Tokyo, Aug. 8 : Japan's Emperor Akihito in a rare televised address to the nation on Monday hinted that he wants to stand down as he expressed fears for his health and his ability to carry on as emperor.
The 82-year old monarch, in 10-minute pre-recorded speech said he wanted an orderly imperial family succession.
"I am concerned it may become difficult for me to carry out my duties as the symbol of the state with my whole body and soul as I have done so far," the Guardian quoted him, as saying.

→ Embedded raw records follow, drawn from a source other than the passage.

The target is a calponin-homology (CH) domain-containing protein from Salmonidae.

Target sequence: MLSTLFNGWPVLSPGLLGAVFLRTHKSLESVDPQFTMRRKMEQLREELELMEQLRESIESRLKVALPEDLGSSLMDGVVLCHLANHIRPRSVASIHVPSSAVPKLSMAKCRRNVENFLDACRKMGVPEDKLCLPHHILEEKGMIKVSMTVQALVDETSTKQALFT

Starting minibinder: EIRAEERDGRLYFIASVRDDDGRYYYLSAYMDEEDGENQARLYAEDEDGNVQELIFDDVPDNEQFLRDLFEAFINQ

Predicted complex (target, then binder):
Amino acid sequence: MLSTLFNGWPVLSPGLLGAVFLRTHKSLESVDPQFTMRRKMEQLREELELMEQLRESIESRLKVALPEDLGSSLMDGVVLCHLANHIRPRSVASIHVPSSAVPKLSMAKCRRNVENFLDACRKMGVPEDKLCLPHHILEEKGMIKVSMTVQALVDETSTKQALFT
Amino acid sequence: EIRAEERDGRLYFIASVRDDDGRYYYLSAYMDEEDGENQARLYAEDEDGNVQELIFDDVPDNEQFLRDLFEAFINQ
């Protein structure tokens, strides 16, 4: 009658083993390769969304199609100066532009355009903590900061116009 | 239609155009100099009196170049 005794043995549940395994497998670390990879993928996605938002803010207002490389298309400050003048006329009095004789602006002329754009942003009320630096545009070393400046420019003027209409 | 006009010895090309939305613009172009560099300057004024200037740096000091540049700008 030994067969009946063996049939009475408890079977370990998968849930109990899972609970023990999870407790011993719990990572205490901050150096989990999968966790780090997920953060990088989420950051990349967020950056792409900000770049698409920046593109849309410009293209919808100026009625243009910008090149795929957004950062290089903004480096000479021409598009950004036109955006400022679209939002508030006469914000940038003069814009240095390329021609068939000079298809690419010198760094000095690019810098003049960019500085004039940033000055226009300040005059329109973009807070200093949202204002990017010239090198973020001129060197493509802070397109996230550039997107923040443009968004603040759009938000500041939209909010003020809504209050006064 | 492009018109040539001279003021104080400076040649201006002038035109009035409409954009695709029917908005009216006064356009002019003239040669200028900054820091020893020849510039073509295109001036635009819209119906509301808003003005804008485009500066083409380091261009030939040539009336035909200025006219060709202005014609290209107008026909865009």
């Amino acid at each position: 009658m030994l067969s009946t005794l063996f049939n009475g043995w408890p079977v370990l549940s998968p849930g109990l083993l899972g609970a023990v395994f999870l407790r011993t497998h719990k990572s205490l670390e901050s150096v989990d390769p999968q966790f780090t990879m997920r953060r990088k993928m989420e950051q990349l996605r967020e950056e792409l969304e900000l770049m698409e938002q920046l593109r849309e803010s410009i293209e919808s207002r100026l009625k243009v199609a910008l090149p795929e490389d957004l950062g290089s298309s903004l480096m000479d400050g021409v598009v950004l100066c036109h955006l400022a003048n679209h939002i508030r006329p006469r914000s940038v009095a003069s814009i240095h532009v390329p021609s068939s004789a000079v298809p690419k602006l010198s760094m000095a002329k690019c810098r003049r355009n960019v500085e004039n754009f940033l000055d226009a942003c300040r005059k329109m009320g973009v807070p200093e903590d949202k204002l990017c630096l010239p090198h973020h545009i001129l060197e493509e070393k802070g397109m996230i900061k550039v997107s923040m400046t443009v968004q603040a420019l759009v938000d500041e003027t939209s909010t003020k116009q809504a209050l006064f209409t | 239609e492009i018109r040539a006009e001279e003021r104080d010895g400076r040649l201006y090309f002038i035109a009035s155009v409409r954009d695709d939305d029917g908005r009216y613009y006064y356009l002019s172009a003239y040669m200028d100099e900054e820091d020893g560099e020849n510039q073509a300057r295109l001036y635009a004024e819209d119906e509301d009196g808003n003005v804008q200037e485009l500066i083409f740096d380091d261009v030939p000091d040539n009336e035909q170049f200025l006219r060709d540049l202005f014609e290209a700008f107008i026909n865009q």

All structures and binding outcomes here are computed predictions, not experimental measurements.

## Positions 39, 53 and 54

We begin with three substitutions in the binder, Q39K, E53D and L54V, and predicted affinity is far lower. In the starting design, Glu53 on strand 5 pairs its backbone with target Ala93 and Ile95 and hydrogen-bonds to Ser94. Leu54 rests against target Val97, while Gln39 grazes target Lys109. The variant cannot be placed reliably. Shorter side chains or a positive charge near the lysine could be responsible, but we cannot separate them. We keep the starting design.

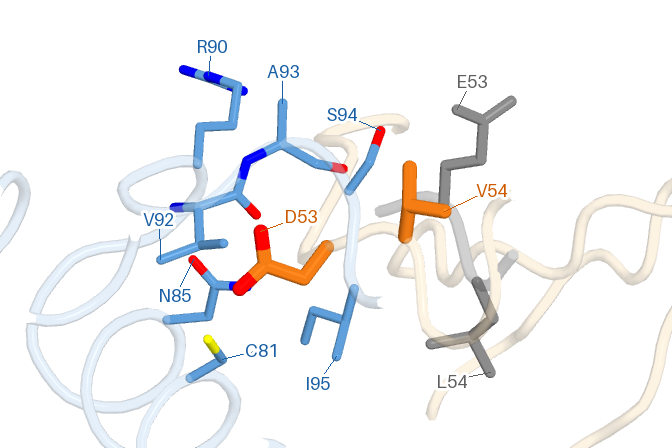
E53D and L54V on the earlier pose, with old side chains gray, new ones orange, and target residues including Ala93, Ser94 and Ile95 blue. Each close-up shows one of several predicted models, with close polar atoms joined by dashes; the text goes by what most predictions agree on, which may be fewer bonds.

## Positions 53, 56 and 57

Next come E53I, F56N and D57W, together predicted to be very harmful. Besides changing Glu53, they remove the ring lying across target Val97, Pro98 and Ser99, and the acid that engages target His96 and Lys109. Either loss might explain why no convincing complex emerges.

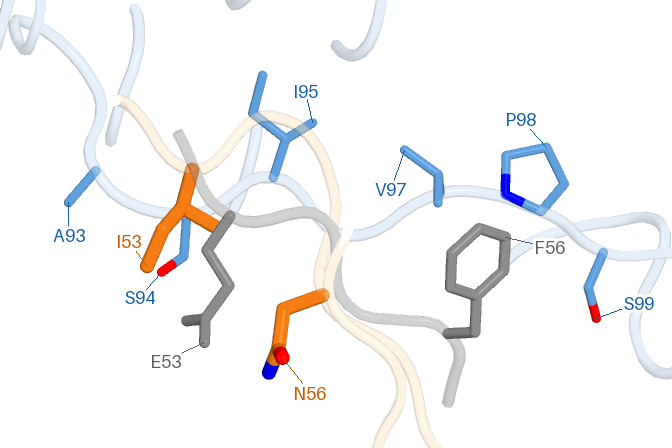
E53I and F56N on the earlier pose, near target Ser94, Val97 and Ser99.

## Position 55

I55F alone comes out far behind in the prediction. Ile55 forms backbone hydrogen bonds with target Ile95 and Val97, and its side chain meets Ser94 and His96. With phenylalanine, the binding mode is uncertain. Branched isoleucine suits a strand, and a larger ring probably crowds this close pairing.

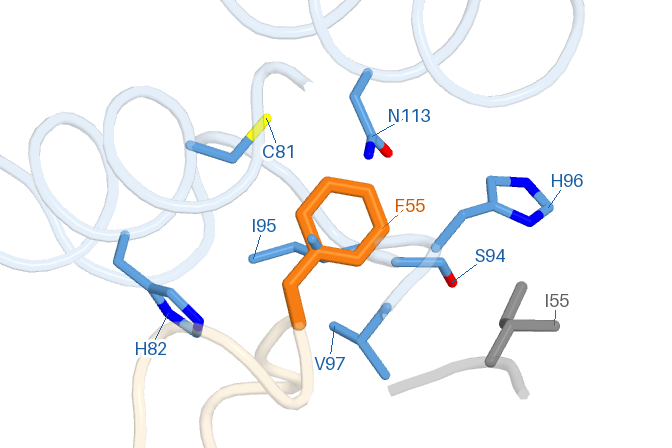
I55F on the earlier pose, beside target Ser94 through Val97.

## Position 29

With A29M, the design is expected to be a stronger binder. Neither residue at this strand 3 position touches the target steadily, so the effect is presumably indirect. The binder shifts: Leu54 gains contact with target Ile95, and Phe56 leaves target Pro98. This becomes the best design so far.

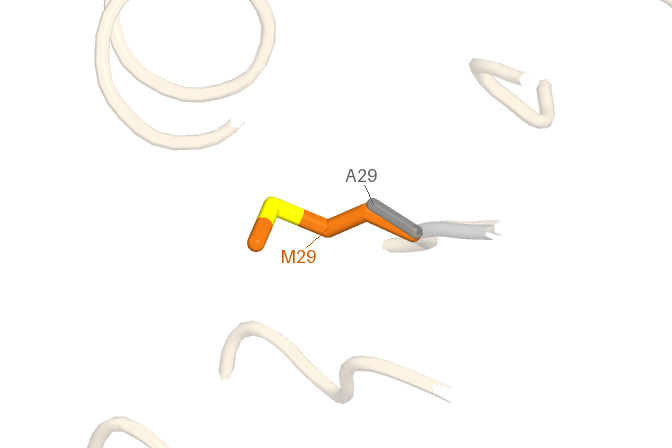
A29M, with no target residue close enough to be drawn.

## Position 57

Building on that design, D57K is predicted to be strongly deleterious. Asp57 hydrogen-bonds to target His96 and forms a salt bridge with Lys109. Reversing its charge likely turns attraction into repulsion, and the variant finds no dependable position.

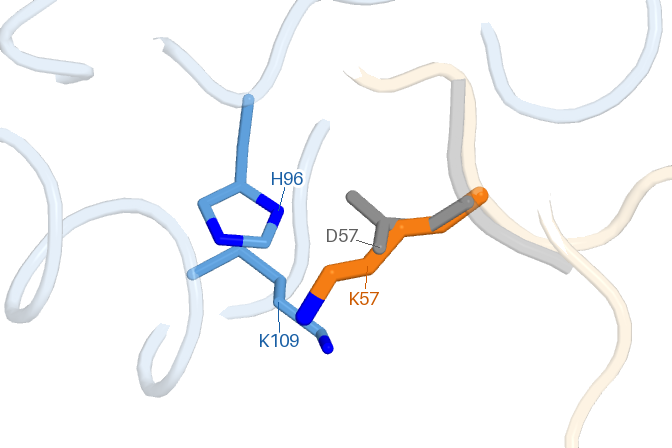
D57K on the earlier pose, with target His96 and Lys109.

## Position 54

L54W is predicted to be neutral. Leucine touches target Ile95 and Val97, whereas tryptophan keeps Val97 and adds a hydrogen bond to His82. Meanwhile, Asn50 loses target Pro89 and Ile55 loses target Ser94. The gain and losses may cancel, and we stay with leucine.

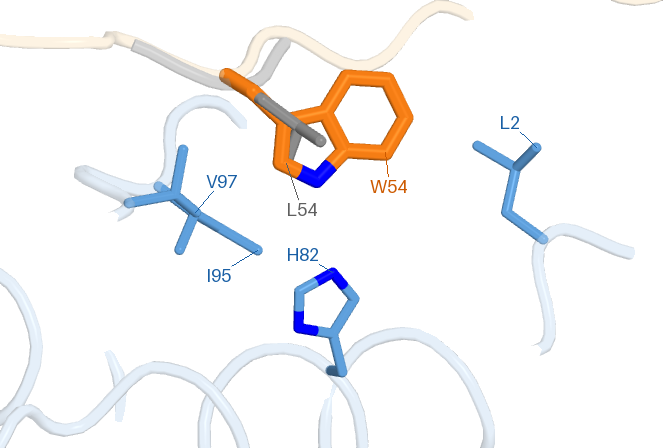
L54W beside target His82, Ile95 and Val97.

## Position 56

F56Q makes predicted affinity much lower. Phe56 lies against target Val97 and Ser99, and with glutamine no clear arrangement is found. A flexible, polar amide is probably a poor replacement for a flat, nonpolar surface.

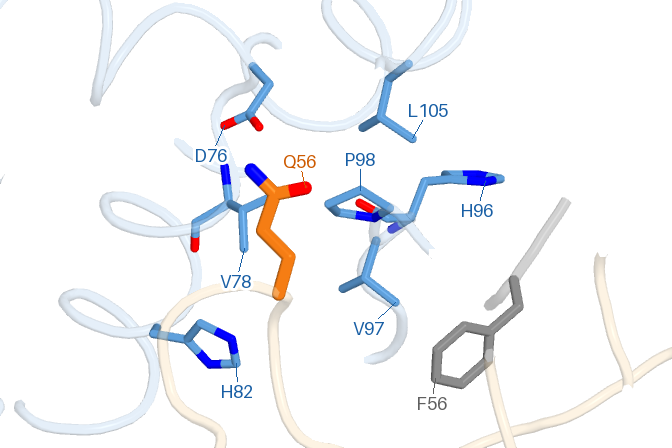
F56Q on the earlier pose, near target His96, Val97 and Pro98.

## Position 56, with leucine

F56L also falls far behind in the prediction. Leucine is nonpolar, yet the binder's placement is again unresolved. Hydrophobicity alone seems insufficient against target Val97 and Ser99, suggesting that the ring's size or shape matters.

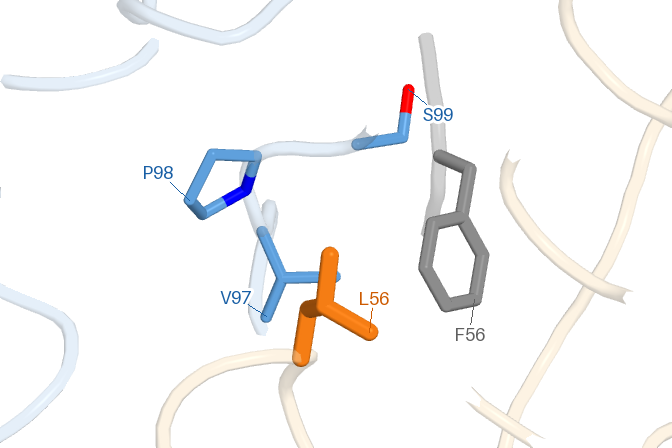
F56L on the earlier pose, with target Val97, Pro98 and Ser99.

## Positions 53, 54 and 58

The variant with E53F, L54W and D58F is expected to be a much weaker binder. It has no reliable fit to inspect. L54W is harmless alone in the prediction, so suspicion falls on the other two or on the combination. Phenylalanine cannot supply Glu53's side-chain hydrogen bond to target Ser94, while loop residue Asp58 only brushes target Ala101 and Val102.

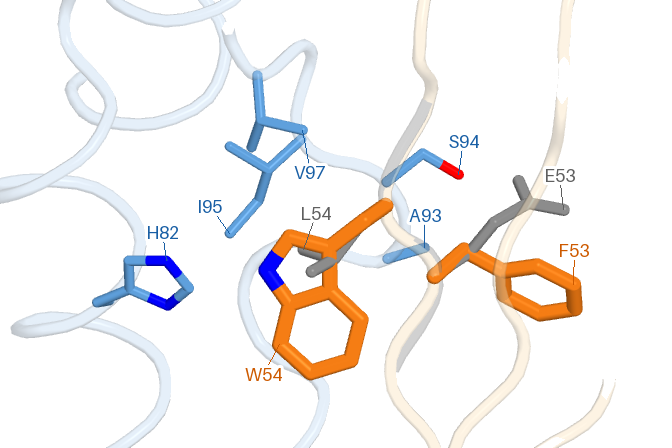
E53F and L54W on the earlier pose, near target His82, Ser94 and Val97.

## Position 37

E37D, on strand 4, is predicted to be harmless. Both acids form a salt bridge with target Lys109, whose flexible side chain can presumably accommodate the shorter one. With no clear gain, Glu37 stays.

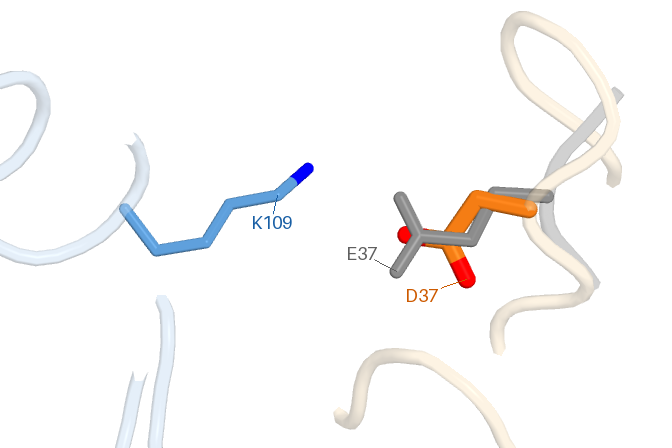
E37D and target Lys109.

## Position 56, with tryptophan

The public broadcaster NHK had last month said that Akihito wanted to step down. So far, no Emperor has done so in the modern era, which began with the Meiji Restoration of 1868. The emperor said a decline in his fitness levels had turned his mind to the future. He has had heart surgery and treatment for prostate cancer. Japan's emperor once considered divine is defined as a symbol of the "unity of the people" in the constitution and has no political power.
Meanwhile, Japanese Prime Minister, Shinzo Abe, suggested the government may be open to changing the laws to allow for a smoother succession.
"We must carefully consider what is possible," he said. This is Akihito's second televised speech to the public. He made the first one after a massive earthquake, deadly tsunami and nuclear disaster hit north-east Japan in March 2011.